Action item :: Begin with the line below holding "Analyst: True, and the" and go on through the line holding "Analyst: Good, so", duplicating each line exactly and leaving out pictures.

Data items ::

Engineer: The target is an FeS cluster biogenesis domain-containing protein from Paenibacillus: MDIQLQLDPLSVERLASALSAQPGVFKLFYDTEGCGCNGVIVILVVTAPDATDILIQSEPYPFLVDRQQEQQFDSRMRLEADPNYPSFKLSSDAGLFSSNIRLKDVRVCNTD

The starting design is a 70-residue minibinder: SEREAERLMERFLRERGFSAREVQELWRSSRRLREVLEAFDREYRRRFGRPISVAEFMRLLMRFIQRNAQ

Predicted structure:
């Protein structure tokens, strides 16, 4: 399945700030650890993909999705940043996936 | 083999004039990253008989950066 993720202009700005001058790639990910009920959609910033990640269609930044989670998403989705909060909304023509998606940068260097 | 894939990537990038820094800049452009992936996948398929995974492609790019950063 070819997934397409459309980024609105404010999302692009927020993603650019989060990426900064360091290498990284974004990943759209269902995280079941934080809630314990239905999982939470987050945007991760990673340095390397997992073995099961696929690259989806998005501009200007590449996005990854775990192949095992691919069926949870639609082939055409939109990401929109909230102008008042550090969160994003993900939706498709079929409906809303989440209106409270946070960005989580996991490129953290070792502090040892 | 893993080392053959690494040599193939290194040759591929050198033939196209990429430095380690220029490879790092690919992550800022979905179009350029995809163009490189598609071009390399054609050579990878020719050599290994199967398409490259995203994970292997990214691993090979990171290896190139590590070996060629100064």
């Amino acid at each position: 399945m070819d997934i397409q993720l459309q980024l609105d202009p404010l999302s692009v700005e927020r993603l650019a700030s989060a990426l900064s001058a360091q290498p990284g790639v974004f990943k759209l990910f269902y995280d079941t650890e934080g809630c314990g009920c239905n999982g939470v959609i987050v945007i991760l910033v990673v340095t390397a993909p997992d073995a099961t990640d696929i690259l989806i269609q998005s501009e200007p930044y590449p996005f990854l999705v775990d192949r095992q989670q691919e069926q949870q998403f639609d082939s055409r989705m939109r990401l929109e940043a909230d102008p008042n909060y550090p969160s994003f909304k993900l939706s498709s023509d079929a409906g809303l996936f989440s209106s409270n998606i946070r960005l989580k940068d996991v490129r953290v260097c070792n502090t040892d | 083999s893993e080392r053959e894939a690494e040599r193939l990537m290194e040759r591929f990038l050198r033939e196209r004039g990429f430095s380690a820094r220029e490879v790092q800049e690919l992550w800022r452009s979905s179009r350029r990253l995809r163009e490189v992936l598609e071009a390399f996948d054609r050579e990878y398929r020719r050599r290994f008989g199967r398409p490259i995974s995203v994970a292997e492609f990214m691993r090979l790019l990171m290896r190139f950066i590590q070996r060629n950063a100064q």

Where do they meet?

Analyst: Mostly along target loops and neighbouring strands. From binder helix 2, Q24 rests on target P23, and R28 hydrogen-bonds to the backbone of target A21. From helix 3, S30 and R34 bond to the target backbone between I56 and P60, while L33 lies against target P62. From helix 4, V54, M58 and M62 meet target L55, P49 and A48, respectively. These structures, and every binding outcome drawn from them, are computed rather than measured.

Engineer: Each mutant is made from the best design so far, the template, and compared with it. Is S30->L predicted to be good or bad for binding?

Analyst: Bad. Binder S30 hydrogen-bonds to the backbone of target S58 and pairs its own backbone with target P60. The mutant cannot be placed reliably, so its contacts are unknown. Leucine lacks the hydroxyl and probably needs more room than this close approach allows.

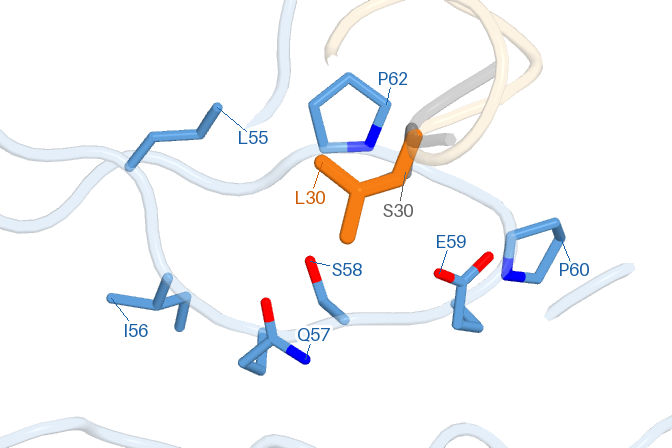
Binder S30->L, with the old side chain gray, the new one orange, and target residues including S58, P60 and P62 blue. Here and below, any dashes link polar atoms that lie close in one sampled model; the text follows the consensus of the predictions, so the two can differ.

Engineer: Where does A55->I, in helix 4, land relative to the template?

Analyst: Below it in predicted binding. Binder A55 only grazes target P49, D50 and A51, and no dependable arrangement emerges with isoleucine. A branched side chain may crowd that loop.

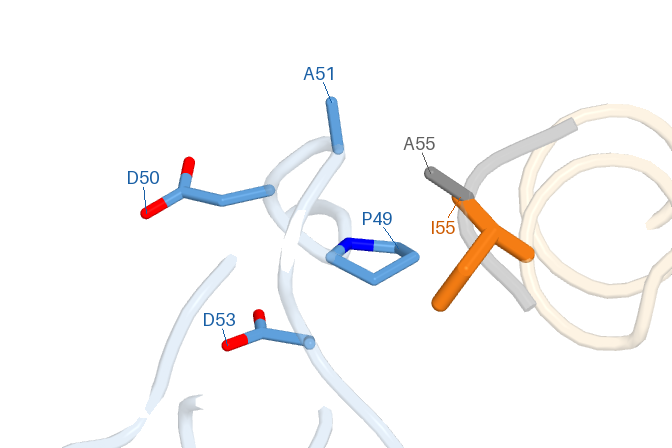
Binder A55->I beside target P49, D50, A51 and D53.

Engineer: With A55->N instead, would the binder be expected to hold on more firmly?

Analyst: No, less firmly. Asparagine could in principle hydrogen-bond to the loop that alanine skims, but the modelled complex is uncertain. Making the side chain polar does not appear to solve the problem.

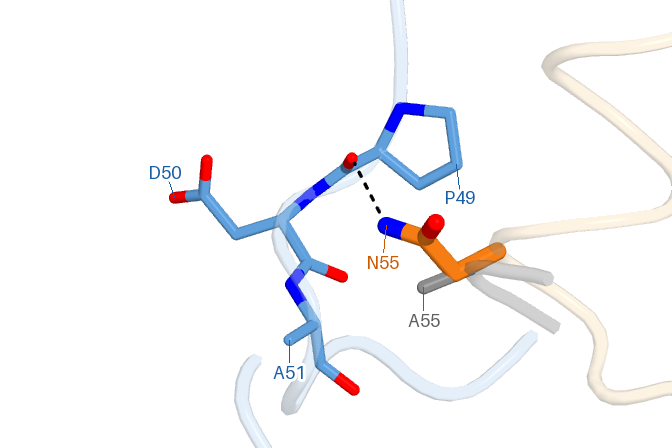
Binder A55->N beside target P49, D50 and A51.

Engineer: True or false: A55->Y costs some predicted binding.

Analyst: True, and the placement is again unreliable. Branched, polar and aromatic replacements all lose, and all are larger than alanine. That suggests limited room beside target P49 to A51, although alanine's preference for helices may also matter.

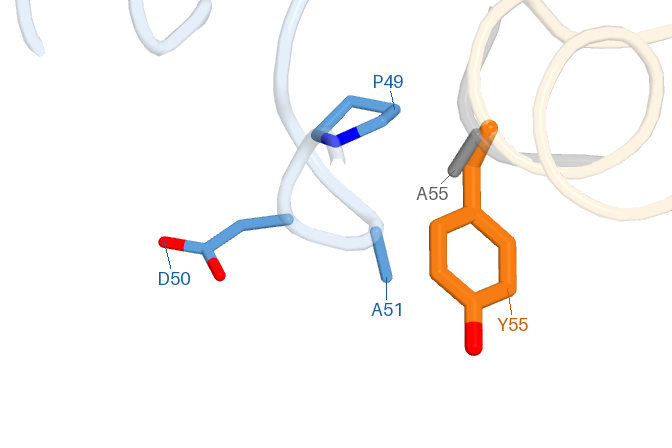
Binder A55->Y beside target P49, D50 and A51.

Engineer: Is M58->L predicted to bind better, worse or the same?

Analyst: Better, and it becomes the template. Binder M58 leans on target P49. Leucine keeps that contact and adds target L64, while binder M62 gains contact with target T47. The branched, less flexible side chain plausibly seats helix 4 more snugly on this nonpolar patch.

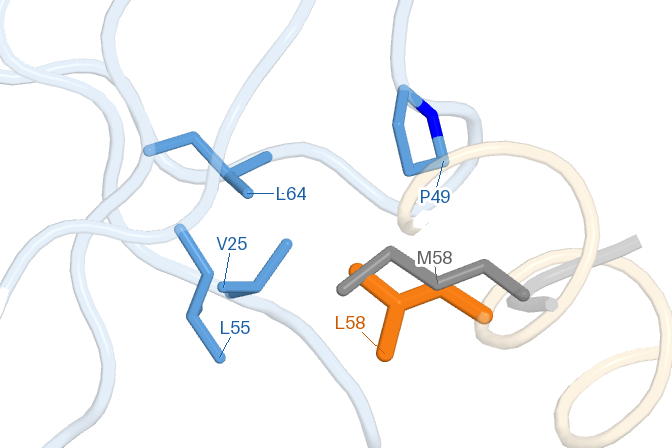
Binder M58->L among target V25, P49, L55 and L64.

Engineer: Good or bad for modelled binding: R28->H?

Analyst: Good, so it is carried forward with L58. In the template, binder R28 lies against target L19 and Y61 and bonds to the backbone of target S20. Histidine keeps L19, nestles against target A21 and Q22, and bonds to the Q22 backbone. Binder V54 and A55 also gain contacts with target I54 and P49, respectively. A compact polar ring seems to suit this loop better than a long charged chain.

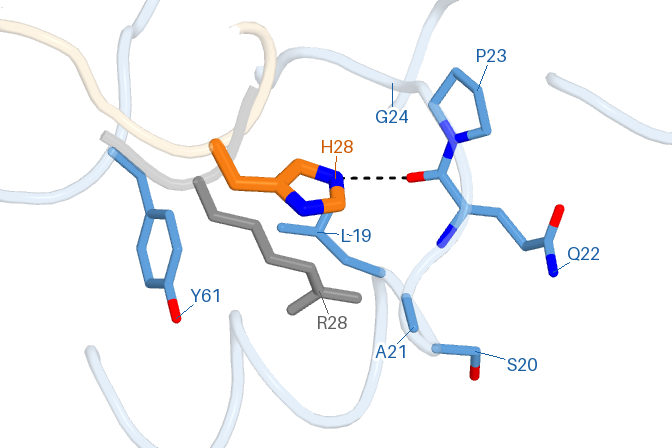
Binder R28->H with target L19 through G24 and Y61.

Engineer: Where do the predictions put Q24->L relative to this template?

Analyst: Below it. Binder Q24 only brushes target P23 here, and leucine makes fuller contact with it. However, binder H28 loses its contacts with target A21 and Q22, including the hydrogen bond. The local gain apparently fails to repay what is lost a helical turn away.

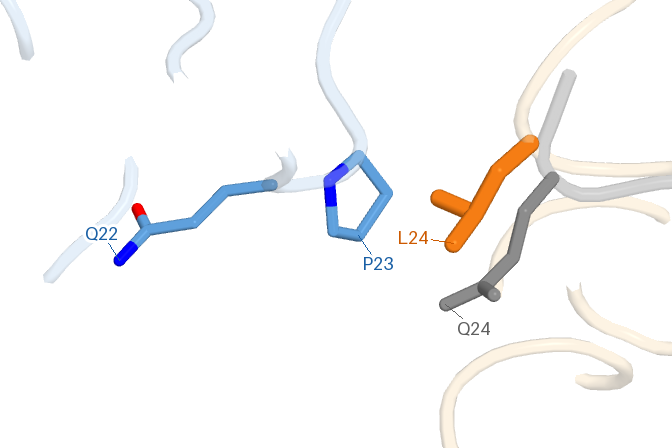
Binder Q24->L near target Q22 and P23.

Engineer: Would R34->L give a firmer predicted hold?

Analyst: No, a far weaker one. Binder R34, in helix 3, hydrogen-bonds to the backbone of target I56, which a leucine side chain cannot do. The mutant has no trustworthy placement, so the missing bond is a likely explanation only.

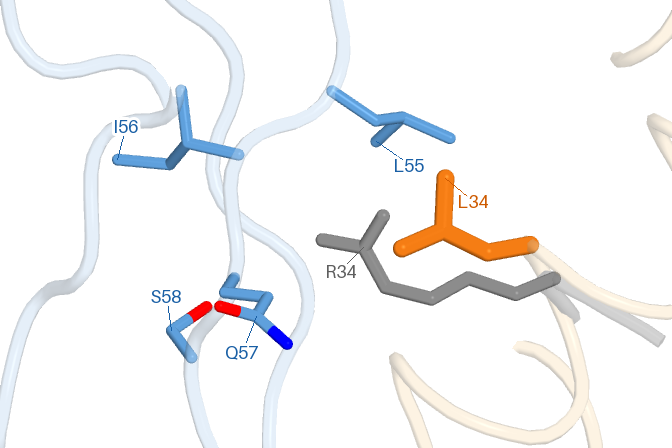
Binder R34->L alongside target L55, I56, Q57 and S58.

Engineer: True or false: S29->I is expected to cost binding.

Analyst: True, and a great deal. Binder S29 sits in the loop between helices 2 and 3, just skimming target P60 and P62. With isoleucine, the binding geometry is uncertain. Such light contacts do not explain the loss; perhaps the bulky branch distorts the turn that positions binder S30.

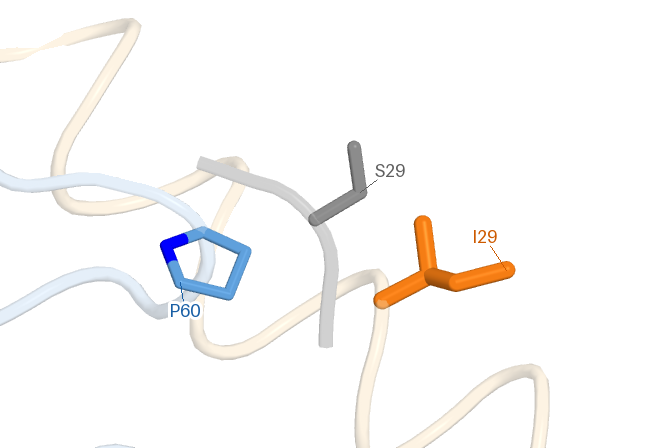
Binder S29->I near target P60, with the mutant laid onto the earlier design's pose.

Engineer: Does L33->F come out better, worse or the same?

Written response ::
Analyst: True, and the placement is again unreliable. Branched, polar and aromatic replacements all lose, and all are larger than alanine. That suggests limited room beside target P49 to A51, although alanine's preference for helices may also matter.

Binder A55->Y beside target P49, D50 and A51.

Engineer: Is M58->L predicted to bind better, worse or the same?

Analyst: Better, and it becomes the template. Binder M58 leans on target P49. Leucine keeps that contact and adds target L64, while binder M62 gains contact with target T47. The branched, less flexible side chain plausibly seats helix 4 more snugly on this nonpolar patch.

Binder M58->L among target V25, P49, L55 and L64.

Engineer: Good or bad for modelled binding: R28->H?

Analyst: Good, so it is carried forward with L58. In the template, binder R28 lies against target L19 and Y61 and bonds to the backbone of target S20. Histidine keeps L19, nestles against target A21 and Q22, and bonds to the Q22 backbone. Binder V54 and A55 also gain contacts with target I54 and P49, respectively. A compact polar ring seems to suit this loop better than a long charged chain.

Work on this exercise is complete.